Received 13 September 2015; Revised 26 November 2015; Accepted 16 December 2015

Academic Editor: Nadia Nedjah

Copyright © 2016 A. Al-Wattar et al. This is an open access article distributed under the Creative Commons Attribution License, which permits unrestricted use, distribution, and reproduction in any medium, provided the original work is properly cited.

Abstract

Several embedded application domains for reconfigurable systems tend to combine frequent changes with high performance demands of their workloads such as image processing, wearable computing, and network processors. Time multiplexing of reconfigurable hardware resources raises a number of new issues, ranging from run-time systems to complex programming models that usually form a reconfigurable operating system (ROS). In this paper, an efficient ROS framework that aids the designer from the early design stages all the way to the actual hardware implementation is proposed and implemented.
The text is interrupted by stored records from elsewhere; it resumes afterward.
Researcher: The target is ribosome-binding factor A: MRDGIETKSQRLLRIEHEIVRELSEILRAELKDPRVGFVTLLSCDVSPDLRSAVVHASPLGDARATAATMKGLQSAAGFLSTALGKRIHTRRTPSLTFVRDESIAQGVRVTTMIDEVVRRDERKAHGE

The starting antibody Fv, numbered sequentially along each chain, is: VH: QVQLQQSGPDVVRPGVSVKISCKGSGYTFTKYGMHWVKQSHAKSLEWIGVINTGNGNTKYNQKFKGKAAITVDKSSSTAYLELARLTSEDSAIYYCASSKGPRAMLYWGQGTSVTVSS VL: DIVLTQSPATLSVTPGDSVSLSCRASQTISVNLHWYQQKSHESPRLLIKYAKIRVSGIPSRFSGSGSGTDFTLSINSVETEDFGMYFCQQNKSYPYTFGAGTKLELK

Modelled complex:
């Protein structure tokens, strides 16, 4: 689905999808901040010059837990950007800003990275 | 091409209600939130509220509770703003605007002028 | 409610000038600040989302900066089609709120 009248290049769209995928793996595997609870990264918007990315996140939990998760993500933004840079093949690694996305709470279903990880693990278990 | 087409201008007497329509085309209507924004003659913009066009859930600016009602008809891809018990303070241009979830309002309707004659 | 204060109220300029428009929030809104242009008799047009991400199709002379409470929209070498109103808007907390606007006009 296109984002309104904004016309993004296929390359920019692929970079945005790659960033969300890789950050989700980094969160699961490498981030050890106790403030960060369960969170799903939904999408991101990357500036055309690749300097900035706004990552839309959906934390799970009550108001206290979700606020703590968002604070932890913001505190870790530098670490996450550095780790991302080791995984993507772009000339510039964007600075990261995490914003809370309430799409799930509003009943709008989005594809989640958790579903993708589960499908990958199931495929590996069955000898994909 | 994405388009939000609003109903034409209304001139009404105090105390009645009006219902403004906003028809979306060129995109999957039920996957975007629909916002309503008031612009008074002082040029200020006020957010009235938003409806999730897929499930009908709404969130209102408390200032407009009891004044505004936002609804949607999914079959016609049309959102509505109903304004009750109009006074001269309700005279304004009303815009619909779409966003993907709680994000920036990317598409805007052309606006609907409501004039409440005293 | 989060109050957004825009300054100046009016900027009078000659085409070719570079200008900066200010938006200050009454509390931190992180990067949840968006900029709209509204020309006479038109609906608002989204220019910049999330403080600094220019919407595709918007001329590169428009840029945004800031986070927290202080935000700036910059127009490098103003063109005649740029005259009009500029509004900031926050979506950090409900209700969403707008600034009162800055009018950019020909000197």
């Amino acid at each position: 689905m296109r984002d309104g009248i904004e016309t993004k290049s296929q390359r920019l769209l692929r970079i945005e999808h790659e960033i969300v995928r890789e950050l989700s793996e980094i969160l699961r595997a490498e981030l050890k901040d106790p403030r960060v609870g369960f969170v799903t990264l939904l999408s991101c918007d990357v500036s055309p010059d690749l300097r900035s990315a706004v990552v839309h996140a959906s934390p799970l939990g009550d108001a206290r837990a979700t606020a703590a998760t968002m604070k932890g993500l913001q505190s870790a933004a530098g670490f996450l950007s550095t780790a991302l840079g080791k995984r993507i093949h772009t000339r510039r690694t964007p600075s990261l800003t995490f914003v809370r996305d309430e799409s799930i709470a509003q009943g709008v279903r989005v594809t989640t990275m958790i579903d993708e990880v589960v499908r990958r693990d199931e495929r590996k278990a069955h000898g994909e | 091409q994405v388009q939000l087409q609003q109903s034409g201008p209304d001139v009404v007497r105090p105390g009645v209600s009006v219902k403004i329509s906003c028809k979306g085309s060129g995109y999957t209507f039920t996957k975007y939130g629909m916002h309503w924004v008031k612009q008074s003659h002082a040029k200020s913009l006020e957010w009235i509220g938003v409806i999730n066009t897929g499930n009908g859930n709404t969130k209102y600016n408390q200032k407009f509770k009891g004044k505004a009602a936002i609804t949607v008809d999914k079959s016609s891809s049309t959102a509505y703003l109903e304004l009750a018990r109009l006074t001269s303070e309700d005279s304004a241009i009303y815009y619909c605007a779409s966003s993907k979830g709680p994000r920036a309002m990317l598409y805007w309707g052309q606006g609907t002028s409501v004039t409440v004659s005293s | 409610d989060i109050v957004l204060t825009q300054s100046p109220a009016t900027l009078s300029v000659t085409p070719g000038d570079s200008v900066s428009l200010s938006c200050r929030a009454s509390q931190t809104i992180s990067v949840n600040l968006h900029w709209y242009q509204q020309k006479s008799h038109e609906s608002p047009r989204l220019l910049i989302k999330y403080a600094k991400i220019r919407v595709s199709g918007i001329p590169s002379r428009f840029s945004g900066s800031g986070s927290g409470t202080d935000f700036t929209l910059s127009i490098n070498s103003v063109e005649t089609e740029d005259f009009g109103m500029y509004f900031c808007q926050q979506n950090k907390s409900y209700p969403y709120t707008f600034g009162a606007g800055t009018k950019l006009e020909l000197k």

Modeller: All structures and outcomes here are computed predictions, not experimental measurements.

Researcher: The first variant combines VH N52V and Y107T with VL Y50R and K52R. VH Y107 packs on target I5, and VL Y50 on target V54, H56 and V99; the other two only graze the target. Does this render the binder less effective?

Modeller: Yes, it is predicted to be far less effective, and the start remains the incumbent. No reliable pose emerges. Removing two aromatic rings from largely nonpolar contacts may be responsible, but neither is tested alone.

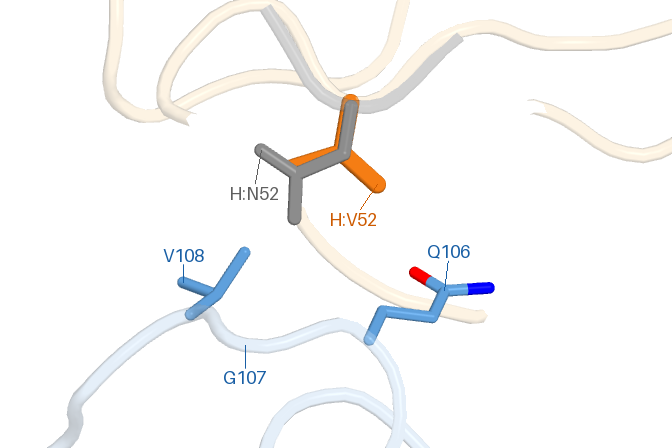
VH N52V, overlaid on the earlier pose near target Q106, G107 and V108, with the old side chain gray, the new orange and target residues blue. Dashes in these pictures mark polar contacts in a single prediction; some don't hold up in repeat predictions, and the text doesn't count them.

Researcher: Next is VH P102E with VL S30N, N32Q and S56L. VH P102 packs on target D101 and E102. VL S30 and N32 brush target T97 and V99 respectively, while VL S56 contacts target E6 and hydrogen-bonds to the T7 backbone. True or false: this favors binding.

An efficient reconfigurable platform is implemented along with novel placement/scheduling algorithms. The proposed algorithms tend to reuse hardware tasks to reduce reconfiguration overhead, migrate tasks between software and hardware to efficiently utilize resources, and reduce computation time. A supporting framework for efficient mapping of execution units to task graphs in a run-time reconfigurable system is also designed. The framework utilizes an Island Based Genetic Algorithm flow that optimizes several objectives including performance, area, and power consumption. The proposed Island Based GA framework achieves on average 55.2% improvement over a single-GA implementation and an 80.7% improvement over a baseline random allocation and binding approach.